___ Material provided ___

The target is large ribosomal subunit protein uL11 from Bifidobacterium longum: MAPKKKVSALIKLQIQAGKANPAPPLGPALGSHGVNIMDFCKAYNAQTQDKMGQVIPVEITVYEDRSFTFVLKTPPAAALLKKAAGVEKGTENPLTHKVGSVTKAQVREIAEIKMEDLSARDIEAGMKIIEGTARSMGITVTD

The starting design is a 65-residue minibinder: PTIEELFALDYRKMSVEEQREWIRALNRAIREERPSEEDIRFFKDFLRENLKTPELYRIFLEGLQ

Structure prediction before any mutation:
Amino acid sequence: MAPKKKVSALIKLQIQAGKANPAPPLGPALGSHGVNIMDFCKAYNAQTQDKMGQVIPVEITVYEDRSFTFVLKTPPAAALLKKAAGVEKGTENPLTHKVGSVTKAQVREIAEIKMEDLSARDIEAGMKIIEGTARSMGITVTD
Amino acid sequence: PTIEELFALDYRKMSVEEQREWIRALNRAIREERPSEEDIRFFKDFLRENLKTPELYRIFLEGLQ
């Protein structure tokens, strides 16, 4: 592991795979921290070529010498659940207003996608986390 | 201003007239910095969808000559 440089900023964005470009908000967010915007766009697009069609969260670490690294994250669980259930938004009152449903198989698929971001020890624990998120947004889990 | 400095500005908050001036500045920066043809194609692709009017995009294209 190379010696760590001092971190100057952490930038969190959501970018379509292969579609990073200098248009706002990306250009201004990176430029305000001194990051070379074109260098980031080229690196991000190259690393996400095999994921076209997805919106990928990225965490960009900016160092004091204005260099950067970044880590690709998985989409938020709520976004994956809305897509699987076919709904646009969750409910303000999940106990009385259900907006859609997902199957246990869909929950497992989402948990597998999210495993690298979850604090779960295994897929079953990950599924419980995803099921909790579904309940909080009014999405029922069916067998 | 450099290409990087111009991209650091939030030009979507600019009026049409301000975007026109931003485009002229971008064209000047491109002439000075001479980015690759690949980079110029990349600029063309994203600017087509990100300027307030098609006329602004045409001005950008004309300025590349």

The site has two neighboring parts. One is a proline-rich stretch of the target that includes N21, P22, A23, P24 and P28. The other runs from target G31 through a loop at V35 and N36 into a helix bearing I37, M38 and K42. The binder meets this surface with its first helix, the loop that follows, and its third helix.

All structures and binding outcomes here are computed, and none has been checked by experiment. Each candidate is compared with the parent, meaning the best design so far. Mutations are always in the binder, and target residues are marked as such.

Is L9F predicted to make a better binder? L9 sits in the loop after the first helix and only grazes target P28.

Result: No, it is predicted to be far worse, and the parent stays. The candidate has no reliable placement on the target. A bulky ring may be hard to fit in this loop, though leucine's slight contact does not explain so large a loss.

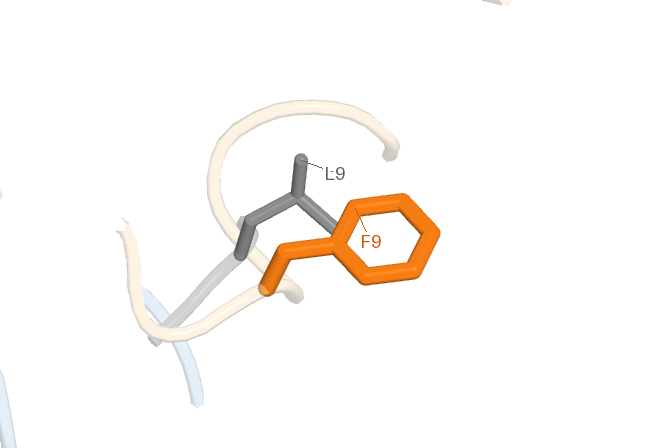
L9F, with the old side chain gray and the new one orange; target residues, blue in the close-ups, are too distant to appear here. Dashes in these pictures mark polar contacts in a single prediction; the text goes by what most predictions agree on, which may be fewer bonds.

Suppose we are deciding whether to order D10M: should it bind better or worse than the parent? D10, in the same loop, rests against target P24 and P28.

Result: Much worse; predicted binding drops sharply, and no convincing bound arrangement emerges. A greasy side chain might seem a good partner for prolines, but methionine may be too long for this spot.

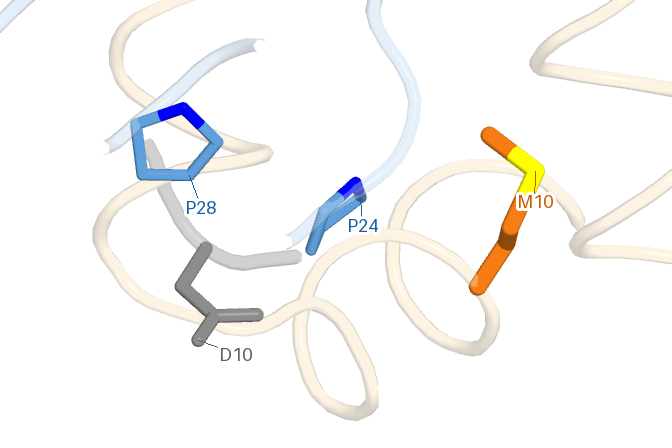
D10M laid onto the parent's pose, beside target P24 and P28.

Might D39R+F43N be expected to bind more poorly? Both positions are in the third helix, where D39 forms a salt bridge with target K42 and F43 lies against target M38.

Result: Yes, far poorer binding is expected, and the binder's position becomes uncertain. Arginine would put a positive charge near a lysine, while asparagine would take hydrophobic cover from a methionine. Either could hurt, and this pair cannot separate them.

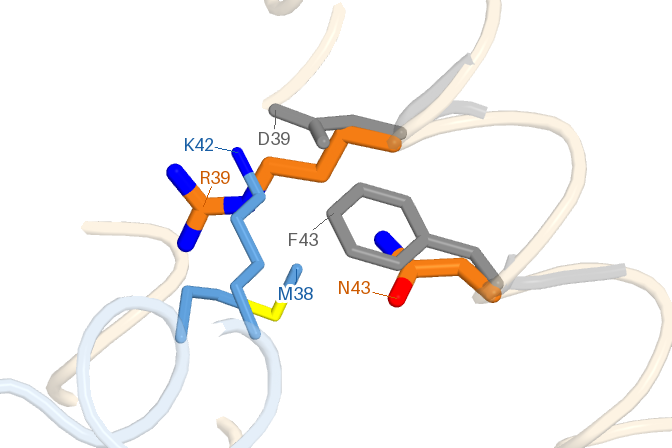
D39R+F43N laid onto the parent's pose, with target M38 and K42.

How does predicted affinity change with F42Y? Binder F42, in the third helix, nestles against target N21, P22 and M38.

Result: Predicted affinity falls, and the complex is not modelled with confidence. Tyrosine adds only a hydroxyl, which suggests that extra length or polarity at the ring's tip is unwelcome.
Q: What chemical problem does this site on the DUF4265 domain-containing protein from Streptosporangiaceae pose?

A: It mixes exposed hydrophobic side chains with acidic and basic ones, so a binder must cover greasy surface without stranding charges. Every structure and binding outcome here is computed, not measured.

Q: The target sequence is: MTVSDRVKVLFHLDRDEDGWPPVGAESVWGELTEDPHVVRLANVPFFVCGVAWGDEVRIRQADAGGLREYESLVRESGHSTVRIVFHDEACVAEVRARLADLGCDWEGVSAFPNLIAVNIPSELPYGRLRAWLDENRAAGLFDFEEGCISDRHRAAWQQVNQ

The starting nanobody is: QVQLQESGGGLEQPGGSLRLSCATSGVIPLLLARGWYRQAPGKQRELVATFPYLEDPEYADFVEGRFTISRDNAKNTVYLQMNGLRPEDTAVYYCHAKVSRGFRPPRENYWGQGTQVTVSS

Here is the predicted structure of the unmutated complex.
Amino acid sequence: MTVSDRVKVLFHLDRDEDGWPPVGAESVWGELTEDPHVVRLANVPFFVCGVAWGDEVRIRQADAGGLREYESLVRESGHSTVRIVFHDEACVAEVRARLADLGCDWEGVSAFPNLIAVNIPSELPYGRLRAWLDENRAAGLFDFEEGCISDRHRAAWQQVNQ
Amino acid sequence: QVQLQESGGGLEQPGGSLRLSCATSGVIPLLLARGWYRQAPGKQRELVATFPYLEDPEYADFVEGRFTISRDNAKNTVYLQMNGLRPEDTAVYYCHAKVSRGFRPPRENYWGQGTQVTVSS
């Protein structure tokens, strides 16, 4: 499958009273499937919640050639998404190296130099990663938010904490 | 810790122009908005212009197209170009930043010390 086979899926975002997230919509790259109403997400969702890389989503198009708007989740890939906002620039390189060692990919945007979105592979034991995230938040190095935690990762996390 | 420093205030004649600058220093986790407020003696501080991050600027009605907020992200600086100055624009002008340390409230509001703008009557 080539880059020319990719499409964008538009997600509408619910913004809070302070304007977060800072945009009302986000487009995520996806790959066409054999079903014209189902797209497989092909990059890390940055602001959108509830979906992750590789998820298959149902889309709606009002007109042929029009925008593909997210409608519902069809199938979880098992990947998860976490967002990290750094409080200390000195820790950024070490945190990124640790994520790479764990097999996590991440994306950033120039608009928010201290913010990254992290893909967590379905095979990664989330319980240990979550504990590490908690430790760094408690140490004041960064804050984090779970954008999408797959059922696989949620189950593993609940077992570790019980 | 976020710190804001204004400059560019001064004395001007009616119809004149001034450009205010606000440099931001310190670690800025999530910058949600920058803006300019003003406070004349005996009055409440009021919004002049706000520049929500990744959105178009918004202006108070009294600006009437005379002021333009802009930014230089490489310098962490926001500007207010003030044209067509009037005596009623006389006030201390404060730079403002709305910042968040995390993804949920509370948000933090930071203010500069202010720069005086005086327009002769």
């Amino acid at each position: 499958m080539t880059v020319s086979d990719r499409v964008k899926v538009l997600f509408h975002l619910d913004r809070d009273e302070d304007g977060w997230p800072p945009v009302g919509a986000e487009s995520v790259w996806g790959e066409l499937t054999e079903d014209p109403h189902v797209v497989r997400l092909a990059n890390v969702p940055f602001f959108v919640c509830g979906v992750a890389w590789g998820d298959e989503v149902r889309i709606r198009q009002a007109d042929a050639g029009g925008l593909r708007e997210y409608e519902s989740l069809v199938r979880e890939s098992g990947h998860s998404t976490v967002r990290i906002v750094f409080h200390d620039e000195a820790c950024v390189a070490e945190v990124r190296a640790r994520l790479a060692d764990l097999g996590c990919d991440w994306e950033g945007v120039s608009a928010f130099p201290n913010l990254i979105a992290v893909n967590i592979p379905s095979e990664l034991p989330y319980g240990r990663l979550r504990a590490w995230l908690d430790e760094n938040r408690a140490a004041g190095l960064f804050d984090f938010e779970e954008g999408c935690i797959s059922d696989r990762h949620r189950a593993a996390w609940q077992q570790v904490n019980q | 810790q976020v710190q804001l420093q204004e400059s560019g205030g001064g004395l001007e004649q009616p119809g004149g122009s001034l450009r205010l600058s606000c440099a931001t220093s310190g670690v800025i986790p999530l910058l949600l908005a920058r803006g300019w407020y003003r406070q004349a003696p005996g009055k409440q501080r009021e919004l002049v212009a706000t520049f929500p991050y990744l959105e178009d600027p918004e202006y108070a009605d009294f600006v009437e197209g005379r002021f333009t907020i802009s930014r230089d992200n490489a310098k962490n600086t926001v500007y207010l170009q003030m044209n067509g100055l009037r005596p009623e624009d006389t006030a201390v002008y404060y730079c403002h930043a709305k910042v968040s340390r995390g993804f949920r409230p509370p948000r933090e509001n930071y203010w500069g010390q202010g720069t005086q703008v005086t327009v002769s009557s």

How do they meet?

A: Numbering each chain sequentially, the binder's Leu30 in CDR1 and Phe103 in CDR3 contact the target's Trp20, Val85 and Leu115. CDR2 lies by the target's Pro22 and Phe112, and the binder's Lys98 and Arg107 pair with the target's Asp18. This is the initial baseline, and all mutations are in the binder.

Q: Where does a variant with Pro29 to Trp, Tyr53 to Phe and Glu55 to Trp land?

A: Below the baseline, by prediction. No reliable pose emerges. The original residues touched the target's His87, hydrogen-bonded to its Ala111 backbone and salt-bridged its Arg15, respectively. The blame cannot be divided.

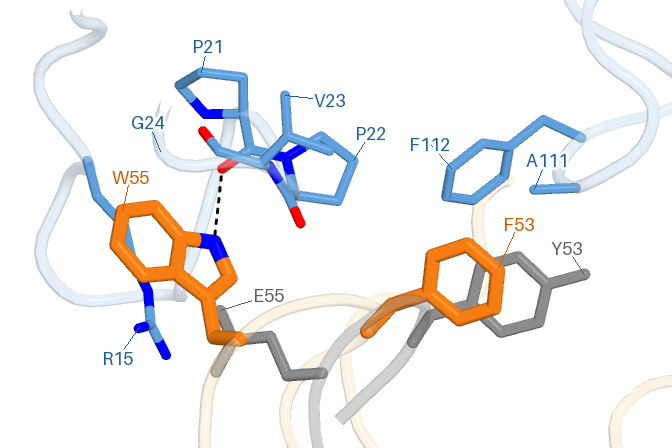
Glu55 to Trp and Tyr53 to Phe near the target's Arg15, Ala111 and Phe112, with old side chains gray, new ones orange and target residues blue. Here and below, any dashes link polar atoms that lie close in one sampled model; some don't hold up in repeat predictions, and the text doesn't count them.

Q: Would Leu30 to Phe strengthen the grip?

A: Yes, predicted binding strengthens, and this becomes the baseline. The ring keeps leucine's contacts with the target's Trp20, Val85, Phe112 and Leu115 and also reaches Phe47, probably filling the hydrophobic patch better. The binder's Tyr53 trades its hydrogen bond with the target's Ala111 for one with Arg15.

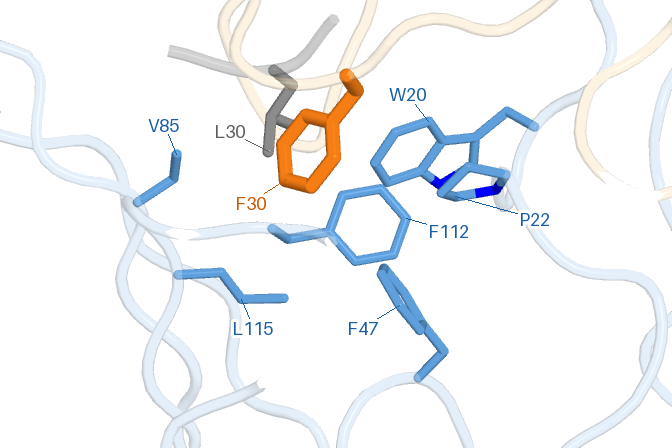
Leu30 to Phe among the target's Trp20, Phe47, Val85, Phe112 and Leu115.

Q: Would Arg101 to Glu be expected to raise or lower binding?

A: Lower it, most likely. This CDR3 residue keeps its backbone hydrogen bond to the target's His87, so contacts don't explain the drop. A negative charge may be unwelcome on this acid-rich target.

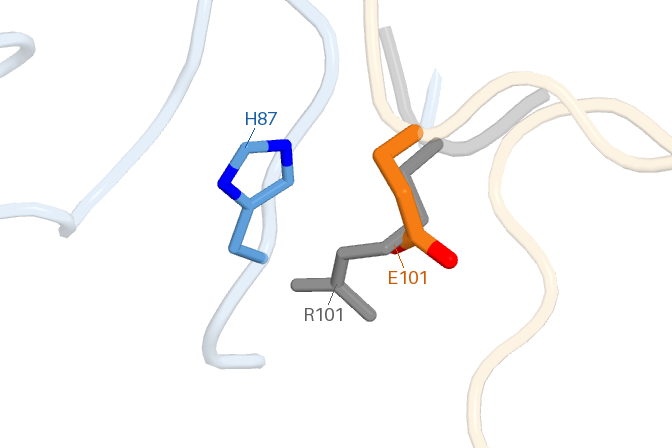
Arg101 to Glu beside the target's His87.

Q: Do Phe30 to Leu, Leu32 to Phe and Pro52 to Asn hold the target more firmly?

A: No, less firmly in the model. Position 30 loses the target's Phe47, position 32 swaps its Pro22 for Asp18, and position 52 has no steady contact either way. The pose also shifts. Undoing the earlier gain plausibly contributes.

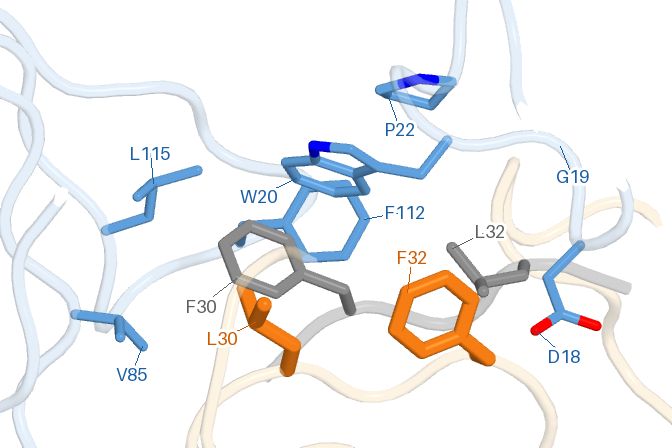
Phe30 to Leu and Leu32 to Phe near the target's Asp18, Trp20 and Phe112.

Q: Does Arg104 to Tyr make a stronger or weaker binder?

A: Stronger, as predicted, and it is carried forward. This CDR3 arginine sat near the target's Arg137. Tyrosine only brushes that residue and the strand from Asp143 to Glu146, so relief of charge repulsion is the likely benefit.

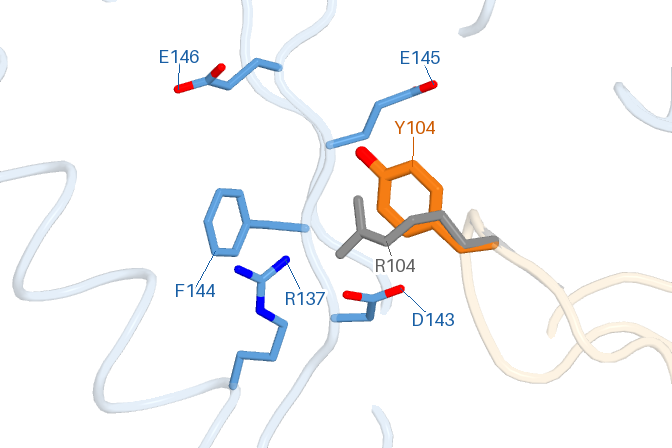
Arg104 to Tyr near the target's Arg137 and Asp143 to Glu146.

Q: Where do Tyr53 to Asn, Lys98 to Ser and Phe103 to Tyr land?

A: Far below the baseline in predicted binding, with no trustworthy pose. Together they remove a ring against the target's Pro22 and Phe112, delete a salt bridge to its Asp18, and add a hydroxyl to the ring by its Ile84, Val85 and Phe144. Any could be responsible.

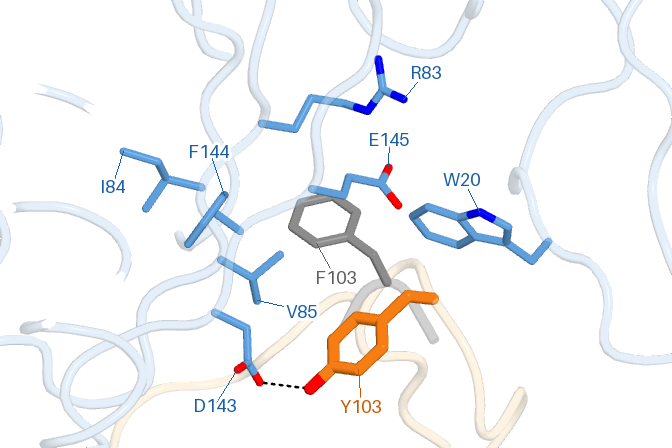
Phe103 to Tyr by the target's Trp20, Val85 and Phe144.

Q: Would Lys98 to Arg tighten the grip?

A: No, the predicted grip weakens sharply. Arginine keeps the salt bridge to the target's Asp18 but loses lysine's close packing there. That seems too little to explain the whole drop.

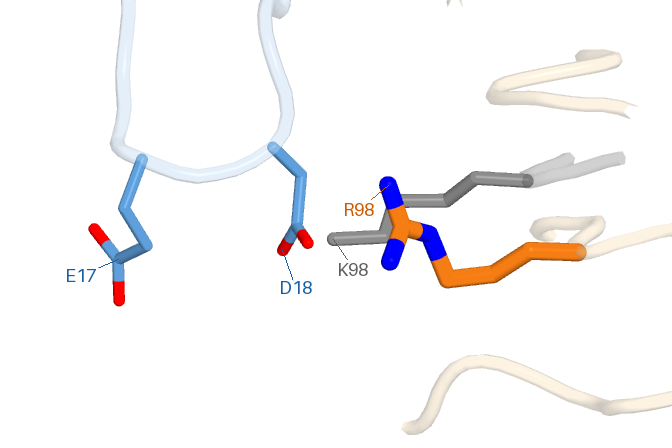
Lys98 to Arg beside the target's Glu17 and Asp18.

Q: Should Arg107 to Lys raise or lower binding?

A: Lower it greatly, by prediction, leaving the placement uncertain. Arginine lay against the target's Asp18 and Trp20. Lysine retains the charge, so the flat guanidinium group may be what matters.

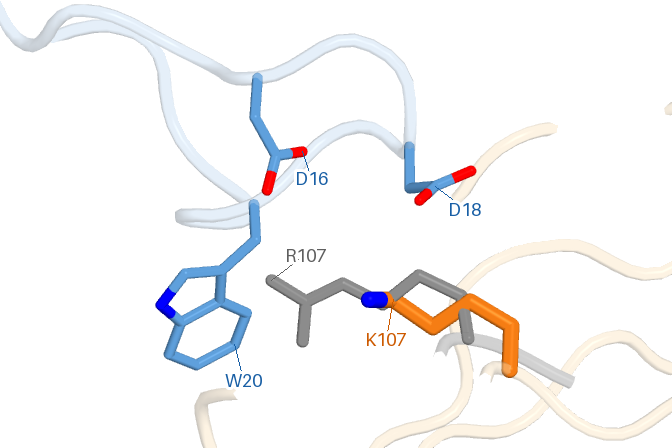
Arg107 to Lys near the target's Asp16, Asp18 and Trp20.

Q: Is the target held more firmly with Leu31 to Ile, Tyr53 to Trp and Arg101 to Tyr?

___

- [Assignment]: Every line above holding the string "complex" should be listed.

- [Task output]:
Result: Predicted affinity falls, and the complex is not modelled with confidence. Tyrosine adds only a hydroxyl, which suggests that extra length or polarity at the ring's tip is unwelcome.
Here is the predicted structure of the unmutated complex.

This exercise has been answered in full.